HK leader says ‘ideologies’ pose security risk

     

Hong Kong leader Carrie Lam said on Tuesday “ideologies” posed risks to national security and urged parents, teachers and religious leaders to observe the behavior of teenagers and report those who break the law to the authorities, Reuters reports:

Since the [National Security] law was introduced, the most prominent government opponents have been jailed or fled abroad. Critics say the legislation has crushed the city’s wide-ranging rights and freedoms, while supporters say it has restored stability.

Government departments “shouldn’t allow illegal ideas to filter through to the public through education, broadcasting, arts and culture, beautifying violence and clouding the conscience of the public,” Lam said.

Her statements follow reports that after protesters responded to the National Security Law by occupying major streets for two and a half months, Chinese leaders began to worry that Hong Kong had become an ideological abscess that would need lancing, according to a must-read NYT analysis. 

Chinese leader Xi Jinping at first cultivated a relatively mild image, telling Leung Chun-ying, then Hong Kong’s top official, that China’s approach to the territory “will not change,” the NYT’s Chris BuckleyVivian Wang and recall. But as he settled into power, Mr. Xi revealed an iron-fisted ideological agenda. In mainland China, he stifled dissent and denounced ideas like judicial independence and civil society — values that to many defined Hong Kong. RTWT

Xi has since launched an ideological offensive against supposedly alien Western values of liberalism and democracy.

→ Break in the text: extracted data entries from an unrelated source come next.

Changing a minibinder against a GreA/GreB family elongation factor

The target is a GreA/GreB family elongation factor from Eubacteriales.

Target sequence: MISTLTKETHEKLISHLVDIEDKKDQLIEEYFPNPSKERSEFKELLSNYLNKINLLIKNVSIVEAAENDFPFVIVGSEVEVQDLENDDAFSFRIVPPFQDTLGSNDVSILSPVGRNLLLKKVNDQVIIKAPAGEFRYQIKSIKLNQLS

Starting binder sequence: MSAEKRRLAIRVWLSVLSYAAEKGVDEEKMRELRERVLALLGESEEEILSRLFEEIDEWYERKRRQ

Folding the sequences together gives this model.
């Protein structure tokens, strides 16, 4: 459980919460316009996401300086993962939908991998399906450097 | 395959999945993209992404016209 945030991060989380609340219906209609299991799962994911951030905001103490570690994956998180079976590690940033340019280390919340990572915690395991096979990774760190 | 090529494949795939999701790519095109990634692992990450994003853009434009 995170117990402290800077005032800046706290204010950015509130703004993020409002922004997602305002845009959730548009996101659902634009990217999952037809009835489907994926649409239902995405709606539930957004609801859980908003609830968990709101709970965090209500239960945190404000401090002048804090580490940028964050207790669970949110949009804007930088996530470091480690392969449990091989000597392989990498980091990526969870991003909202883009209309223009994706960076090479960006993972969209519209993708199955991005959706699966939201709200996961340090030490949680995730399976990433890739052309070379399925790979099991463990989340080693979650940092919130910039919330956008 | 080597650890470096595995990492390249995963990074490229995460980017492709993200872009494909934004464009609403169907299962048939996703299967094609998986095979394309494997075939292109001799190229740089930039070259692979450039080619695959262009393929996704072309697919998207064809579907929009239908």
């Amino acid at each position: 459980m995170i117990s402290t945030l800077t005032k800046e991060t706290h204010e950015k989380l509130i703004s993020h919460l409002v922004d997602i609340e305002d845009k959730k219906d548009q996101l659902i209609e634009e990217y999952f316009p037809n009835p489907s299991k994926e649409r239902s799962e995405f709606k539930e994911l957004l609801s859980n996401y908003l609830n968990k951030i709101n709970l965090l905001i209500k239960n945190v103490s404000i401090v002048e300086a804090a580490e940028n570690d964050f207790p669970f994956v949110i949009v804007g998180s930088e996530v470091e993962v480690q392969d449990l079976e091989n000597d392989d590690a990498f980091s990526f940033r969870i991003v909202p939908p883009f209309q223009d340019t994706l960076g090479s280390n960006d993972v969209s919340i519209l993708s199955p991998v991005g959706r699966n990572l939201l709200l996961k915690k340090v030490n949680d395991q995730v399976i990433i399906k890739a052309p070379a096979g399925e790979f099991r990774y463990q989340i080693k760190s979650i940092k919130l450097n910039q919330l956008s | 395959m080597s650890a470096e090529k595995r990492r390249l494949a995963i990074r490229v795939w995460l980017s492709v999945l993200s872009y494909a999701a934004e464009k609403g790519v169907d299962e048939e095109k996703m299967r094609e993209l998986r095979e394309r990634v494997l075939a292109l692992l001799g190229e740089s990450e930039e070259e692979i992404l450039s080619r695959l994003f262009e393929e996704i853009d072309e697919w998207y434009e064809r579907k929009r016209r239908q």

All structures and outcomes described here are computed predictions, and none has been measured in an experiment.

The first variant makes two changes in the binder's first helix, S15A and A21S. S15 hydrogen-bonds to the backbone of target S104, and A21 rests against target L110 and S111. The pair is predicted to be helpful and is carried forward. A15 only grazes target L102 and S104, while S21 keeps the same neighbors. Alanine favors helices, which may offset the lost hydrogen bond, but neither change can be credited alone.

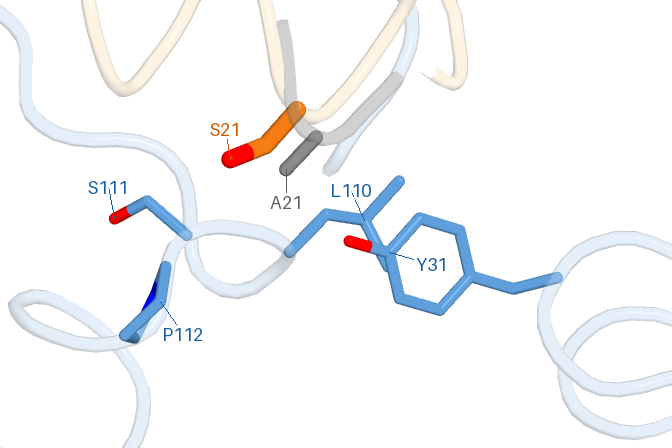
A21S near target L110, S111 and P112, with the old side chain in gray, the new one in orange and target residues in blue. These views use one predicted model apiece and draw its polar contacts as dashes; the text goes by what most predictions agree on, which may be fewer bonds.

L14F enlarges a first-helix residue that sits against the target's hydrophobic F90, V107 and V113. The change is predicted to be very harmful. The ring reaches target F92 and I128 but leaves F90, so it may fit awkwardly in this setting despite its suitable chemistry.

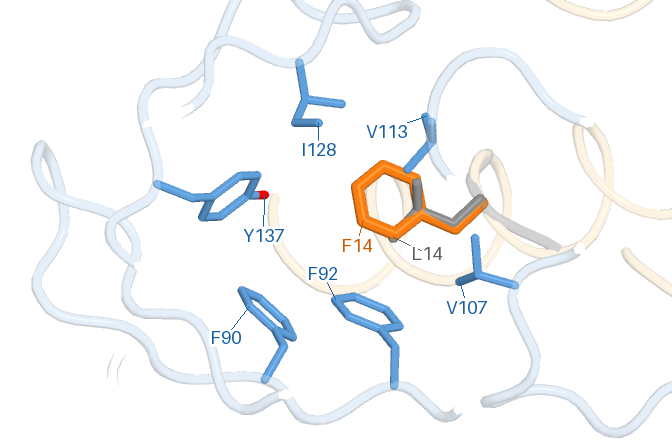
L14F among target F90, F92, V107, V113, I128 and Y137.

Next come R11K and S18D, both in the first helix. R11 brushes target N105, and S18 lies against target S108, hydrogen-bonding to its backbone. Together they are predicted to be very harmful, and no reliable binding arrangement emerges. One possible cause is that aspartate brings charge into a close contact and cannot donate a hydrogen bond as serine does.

The governing dogma of Xi’s China, enshrined in “Xi Jinping Thought,” calls for faith, devotion, and sacrifice to the lofty ideals of communism that “reach higher than the heavens,” notes the Atlantic Council’s Kaush Arha. It holds that the “trends of the times” inevitably will result in “socialism with Chinese characteristics” to prevail over the liberal capitalist Free World. It states openly that an international order underpinned by liberal ideals is unsuitable to accommodate a Marxist-Leninist China—and therefore should be transformed.

Hungary recently blocked the EU from delivering a statement condemning the Chinese government for cracking down on democracy in Hong Kong — a statement every other EU government was prepared to sign on to, notes rights activist Nathan Law, (below), an associate of the National Endowment for Democracy (NED).

But if Hungary’s illiberal leader Viktor Orbán is, as he claims, “truly worried about the return of global division, the best way to prevent such a thing would be to work as part of a democratic alliance to implement checks and balances on China’s grip on the world,” he writes for Politico.